## Source data
********************

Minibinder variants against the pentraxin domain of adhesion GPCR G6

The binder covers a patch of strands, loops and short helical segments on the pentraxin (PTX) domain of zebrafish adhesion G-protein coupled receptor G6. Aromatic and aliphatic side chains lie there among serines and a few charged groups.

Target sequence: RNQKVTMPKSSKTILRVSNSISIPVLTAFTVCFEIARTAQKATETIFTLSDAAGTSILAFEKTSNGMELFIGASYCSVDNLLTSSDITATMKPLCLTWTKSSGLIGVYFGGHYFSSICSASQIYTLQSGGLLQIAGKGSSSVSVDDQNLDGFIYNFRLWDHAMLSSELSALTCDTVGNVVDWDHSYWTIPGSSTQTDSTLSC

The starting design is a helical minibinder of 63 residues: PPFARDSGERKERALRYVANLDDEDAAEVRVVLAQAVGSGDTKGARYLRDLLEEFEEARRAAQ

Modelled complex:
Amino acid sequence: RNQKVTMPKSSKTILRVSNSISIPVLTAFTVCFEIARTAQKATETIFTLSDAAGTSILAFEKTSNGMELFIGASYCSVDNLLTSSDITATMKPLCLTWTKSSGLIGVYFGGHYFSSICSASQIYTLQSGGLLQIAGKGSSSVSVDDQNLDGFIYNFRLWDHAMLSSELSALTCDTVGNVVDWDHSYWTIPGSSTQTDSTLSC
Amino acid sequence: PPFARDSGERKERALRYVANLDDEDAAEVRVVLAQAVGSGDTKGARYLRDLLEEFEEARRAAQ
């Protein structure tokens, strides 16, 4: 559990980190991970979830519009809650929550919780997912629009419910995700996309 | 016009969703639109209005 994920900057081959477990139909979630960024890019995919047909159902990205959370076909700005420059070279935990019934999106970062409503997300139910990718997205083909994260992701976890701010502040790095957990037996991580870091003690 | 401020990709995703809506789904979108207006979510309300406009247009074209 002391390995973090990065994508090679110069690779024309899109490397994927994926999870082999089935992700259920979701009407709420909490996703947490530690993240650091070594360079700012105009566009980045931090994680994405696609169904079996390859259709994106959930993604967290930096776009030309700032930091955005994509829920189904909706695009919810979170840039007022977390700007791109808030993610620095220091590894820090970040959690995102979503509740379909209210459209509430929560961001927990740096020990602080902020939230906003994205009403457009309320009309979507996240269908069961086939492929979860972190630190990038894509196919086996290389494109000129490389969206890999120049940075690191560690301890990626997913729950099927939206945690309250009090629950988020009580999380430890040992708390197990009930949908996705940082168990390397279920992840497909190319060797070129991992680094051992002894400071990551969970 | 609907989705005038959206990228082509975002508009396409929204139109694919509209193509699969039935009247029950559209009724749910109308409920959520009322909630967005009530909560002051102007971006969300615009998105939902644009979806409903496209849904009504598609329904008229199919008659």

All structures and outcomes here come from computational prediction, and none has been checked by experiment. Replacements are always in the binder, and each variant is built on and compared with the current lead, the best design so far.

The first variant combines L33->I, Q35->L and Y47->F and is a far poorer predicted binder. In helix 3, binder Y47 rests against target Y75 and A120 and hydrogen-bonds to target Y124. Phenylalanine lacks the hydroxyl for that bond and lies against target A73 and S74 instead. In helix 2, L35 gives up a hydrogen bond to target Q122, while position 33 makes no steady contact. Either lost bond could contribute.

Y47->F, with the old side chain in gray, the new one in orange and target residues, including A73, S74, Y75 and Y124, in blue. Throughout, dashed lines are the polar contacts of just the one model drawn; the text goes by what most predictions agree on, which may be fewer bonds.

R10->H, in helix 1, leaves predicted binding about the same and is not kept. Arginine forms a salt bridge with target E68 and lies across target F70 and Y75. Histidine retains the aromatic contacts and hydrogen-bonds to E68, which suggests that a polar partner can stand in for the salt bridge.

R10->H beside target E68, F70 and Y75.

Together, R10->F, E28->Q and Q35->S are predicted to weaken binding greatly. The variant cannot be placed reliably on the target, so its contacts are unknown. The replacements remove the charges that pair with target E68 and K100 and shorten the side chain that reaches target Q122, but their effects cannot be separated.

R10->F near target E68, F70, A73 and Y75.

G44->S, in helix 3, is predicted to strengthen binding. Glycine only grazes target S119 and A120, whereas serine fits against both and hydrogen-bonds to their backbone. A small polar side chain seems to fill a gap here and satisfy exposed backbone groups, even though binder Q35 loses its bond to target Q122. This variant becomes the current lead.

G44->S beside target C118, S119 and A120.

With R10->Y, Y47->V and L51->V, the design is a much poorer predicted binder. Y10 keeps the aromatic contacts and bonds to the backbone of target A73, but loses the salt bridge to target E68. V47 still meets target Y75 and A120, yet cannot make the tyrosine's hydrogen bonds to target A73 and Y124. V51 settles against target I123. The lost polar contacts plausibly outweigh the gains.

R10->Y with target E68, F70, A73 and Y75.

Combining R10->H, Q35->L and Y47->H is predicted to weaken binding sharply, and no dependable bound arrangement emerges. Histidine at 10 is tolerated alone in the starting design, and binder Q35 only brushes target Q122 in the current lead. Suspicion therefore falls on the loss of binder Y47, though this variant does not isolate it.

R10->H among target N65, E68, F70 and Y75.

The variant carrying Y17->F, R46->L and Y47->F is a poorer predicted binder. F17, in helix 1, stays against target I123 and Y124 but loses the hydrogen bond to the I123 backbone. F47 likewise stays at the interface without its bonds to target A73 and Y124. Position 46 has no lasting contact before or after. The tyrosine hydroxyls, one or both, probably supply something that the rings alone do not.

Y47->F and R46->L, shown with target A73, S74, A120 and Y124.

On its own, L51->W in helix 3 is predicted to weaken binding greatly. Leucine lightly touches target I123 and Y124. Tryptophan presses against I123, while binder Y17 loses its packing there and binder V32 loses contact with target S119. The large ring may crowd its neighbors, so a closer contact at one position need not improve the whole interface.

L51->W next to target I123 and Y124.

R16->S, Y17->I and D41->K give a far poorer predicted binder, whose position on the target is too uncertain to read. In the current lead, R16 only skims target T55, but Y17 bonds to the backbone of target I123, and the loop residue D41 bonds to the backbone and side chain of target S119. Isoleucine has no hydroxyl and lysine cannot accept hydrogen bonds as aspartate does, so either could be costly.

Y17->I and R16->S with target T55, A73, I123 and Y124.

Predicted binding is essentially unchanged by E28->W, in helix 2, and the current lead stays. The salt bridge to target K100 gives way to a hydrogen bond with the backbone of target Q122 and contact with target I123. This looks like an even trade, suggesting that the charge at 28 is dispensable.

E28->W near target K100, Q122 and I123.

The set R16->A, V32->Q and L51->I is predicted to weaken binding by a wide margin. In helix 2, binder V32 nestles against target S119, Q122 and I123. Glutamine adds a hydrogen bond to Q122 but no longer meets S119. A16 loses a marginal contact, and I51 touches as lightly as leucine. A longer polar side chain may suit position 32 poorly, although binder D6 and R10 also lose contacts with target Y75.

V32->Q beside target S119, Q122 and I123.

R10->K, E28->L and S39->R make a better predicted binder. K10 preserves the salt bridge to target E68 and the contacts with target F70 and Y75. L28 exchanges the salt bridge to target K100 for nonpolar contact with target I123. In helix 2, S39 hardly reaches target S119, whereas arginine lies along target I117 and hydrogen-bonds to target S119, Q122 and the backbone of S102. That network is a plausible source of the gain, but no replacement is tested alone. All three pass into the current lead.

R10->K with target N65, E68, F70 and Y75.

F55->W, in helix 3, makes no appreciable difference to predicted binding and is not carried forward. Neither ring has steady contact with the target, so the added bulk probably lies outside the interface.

********************

Each line of the records that contains the string "beside" must be copied.

R10->H beside target E68, F70 and Y75.
G44->S beside target C118, S119 and A120.
V32->Q beside target S119, Q122 and I123.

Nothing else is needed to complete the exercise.